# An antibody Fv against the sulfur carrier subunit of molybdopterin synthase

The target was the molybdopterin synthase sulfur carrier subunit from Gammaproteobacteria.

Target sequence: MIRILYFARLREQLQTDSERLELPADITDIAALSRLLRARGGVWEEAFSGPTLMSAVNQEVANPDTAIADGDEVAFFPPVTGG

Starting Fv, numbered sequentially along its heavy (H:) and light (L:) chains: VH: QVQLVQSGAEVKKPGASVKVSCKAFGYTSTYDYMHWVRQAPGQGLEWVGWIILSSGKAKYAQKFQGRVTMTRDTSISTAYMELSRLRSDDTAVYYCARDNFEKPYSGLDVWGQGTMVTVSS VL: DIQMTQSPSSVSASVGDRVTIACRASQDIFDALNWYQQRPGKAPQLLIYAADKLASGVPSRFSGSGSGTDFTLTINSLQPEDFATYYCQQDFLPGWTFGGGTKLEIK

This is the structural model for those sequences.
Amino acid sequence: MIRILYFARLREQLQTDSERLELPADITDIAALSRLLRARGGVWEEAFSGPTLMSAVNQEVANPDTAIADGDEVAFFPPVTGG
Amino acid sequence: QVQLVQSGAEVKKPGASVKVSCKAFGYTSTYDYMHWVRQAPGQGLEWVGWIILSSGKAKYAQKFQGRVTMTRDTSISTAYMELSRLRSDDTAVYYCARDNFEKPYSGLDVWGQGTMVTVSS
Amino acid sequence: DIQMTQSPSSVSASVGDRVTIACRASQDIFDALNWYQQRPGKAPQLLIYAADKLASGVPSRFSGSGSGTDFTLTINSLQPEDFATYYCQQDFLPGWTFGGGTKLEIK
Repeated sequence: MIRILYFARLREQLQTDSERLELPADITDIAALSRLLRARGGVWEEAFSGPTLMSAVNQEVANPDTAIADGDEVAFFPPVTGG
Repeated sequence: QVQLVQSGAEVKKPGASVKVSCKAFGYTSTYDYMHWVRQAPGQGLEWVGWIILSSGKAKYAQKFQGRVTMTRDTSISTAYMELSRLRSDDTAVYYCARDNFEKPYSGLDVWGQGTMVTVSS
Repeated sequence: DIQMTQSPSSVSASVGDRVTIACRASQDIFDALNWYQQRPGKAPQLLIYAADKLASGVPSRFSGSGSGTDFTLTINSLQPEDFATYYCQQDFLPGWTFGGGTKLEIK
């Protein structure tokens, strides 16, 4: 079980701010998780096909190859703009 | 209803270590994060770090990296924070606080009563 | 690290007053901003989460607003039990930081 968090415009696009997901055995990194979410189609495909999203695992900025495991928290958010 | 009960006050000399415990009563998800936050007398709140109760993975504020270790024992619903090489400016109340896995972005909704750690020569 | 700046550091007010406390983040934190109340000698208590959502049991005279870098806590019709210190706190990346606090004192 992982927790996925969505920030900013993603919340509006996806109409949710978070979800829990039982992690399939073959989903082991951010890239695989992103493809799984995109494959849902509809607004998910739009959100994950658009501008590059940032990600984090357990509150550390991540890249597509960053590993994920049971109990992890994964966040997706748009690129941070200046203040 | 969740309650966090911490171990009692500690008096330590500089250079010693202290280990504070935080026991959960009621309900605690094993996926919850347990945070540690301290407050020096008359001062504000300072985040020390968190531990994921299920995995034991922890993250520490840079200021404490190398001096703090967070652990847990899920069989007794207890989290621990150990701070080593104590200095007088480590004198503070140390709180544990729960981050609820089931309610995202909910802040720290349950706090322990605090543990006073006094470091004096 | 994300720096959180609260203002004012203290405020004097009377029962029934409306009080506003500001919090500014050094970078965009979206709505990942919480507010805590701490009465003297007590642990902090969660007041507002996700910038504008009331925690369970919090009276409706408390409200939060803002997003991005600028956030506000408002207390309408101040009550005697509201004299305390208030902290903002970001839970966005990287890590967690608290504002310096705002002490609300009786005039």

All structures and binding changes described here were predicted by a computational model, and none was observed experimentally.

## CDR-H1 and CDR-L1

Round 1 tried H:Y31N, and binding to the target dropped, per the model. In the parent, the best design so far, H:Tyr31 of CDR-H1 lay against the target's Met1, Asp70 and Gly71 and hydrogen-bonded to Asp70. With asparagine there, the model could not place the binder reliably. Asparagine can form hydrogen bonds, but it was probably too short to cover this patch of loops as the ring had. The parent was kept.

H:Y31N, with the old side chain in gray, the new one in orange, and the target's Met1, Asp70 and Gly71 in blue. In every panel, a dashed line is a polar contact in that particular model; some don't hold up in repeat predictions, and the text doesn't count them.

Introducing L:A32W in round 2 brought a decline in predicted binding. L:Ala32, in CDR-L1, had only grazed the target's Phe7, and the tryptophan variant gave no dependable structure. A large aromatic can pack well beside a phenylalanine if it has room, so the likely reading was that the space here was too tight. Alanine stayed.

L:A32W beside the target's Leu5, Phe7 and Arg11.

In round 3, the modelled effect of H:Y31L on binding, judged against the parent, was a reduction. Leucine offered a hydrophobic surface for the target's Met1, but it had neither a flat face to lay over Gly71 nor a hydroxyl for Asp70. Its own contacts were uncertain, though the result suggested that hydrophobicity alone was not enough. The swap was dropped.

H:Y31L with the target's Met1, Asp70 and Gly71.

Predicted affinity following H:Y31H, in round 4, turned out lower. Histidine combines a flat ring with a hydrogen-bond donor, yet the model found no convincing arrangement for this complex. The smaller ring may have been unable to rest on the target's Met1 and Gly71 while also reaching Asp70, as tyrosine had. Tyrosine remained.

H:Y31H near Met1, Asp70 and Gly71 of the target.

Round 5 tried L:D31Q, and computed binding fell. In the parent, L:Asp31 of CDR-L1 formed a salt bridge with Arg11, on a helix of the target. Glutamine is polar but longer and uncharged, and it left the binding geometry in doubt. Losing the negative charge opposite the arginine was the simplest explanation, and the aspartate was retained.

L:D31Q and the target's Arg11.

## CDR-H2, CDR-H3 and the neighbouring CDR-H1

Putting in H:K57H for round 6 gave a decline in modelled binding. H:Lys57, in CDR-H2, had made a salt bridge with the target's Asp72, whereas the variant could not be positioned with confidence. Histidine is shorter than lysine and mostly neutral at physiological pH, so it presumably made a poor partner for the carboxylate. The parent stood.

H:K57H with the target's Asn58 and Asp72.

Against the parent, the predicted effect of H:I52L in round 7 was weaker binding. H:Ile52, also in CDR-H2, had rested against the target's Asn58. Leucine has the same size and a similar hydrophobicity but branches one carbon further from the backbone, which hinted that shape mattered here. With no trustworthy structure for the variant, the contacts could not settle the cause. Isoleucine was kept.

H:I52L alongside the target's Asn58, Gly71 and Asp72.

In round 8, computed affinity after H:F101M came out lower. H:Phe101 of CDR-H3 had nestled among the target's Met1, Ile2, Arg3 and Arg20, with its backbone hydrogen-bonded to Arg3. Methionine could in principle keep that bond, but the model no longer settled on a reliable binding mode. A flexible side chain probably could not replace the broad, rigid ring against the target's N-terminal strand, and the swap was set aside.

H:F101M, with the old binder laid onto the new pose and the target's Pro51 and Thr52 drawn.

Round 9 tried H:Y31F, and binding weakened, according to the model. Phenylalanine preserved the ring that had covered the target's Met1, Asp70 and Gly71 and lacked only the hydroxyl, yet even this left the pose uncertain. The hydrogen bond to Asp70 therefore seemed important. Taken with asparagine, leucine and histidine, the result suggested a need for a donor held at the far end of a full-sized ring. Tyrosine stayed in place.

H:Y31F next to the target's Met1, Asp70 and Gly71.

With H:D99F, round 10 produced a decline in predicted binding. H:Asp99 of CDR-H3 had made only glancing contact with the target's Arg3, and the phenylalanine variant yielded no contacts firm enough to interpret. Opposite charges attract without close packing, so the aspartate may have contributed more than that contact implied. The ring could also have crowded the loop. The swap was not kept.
---
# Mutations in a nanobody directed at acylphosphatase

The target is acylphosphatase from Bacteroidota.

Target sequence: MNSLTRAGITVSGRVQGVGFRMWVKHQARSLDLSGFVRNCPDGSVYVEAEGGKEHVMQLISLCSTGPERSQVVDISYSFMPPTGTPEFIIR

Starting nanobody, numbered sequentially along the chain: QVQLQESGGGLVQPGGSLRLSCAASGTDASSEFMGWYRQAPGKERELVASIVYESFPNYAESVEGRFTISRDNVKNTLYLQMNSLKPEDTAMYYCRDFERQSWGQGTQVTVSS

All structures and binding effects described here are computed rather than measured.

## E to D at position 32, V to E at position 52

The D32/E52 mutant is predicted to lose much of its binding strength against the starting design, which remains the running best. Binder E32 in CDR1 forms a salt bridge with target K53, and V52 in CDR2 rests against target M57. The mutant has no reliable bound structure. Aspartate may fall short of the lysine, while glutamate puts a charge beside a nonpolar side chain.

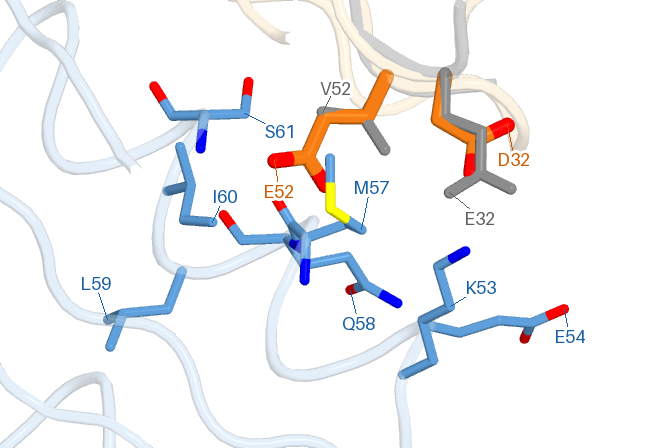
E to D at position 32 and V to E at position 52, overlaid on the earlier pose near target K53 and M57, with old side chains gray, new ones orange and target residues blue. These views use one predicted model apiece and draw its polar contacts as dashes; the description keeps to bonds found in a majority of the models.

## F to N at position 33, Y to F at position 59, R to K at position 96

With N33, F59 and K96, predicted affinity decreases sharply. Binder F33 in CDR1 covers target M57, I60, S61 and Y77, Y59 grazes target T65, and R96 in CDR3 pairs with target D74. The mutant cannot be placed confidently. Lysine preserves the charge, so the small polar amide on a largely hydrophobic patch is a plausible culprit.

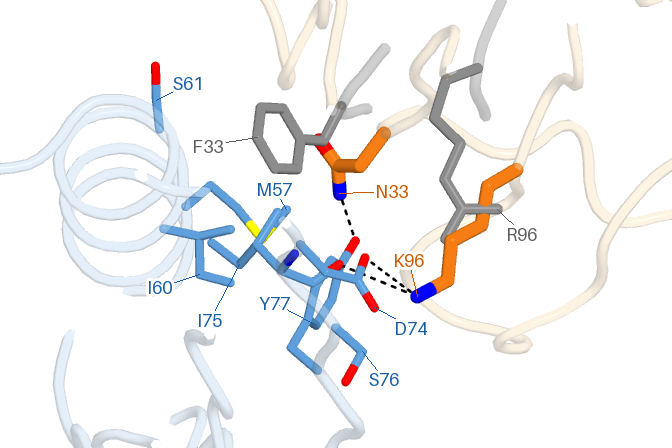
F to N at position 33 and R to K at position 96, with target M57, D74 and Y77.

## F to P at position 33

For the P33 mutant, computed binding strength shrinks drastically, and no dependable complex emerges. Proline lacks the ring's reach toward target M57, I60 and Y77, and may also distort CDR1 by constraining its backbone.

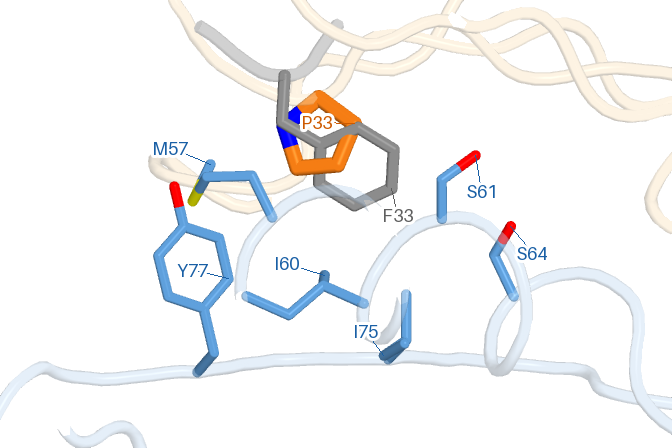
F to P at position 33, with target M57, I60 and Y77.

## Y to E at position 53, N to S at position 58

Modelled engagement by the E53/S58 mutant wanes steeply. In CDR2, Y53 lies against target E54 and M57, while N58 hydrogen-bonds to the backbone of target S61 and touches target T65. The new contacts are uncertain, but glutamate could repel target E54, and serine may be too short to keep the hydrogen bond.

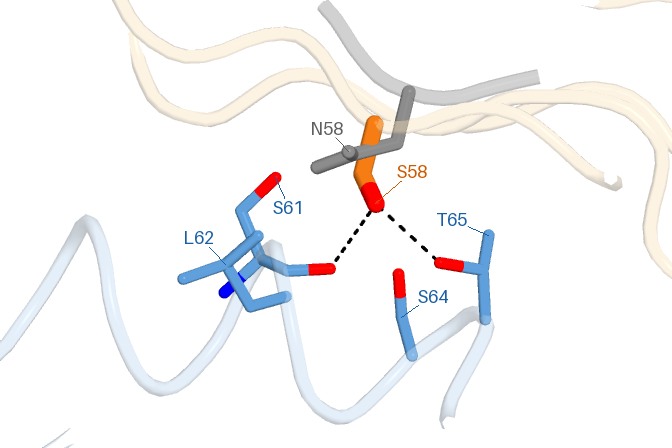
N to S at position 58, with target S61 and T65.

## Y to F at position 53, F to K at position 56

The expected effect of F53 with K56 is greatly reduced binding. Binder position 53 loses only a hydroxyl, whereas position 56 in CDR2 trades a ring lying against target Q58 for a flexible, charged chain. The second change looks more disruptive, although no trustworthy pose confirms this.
* * *
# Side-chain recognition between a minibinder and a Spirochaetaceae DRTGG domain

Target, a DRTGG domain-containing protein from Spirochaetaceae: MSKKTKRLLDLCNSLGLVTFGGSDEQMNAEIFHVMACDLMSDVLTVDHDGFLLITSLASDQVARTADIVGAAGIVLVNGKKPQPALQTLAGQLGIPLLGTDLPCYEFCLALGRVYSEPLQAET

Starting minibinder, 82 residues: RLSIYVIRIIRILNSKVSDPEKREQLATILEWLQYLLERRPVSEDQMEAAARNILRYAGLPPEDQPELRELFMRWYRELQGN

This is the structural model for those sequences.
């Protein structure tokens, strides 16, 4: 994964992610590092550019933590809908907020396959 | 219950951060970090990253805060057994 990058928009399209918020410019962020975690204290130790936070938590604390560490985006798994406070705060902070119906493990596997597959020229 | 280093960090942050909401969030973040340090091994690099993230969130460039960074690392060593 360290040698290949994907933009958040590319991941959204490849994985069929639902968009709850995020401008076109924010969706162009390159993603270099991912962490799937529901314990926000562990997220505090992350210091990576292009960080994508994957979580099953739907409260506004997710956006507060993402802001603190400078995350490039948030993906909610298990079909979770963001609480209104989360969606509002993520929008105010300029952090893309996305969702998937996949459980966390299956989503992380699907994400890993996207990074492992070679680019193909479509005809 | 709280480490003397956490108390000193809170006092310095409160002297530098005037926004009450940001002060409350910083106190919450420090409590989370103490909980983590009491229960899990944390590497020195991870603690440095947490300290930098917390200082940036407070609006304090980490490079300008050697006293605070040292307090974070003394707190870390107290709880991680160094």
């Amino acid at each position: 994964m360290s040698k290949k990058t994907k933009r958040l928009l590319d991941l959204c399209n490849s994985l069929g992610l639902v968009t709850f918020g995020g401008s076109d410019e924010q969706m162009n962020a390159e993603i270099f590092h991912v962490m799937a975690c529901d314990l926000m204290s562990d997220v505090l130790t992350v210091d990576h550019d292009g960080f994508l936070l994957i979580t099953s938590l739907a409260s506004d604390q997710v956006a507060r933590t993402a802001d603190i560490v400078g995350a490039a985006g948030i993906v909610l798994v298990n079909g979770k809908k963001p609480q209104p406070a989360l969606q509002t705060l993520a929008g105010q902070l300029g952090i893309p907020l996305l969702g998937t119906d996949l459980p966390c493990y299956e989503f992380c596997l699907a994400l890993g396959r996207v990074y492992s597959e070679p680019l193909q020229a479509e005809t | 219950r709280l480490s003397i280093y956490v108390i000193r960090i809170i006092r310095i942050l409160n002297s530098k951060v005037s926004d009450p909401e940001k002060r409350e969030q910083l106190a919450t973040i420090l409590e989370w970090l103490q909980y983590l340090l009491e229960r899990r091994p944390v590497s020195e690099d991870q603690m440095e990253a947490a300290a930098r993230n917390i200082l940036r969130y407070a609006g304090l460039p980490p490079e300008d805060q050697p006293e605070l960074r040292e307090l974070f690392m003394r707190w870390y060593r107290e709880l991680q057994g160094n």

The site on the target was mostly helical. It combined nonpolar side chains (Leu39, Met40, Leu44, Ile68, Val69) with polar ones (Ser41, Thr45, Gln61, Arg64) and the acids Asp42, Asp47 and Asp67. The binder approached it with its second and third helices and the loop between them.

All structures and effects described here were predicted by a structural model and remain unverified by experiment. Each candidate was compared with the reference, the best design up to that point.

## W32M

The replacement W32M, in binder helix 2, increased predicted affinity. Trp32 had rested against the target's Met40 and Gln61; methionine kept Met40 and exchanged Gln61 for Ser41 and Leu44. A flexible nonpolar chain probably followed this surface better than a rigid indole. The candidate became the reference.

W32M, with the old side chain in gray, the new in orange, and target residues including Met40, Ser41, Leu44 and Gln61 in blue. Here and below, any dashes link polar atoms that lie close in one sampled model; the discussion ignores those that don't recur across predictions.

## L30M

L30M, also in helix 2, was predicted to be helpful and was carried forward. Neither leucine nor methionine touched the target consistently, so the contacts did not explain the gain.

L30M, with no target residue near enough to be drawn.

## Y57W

▸ TASK REQUIREMENTS
Please return only the lines above, starting at the line that has "H:I52L alongside the" and ending at the line that has "H:Y31F next to", keeping both and leaving each one unchanged.

▸ RESPONSE TO THE TASK
H:I52L alongside the target's Asn58, Gly71 and Asp72.

In round 8, computed affinity after H:F101M came out lower. H:Phe101 of CDR-H3 had nestled among the target's Met1, Ile2, Arg3 and Arg20, with its backbone hydrogen-bonded to Arg3. Methionine could in principle keep that bond, but the model no longer settled on a reliable binding mode. A flexible side chain probably could not replace the broad, rigid ring against the target's N-terminal strand, and the swap was set aside.

H:F101M, with the old binder laid onto the new pose and the target's Pro51 and Thr52 drawn.

Round 9 tried H:Y31F, and binding weakened, according to the model. Phenylalanine preserved the ring that had covered the target's Met1, Asp70 and Gly71 and lacked only the hydroxyl, yet even this left the pose uncertain. The hydrogen bond to Asp70 therefore seemed important. Taken with asparagine, leucine and histidine, the result suggested a need for a donor held at the far end of a full-sized ring. Tyrosine stayed in place.

H:Y31F next to the target's Met1, Asp70 and Gly71.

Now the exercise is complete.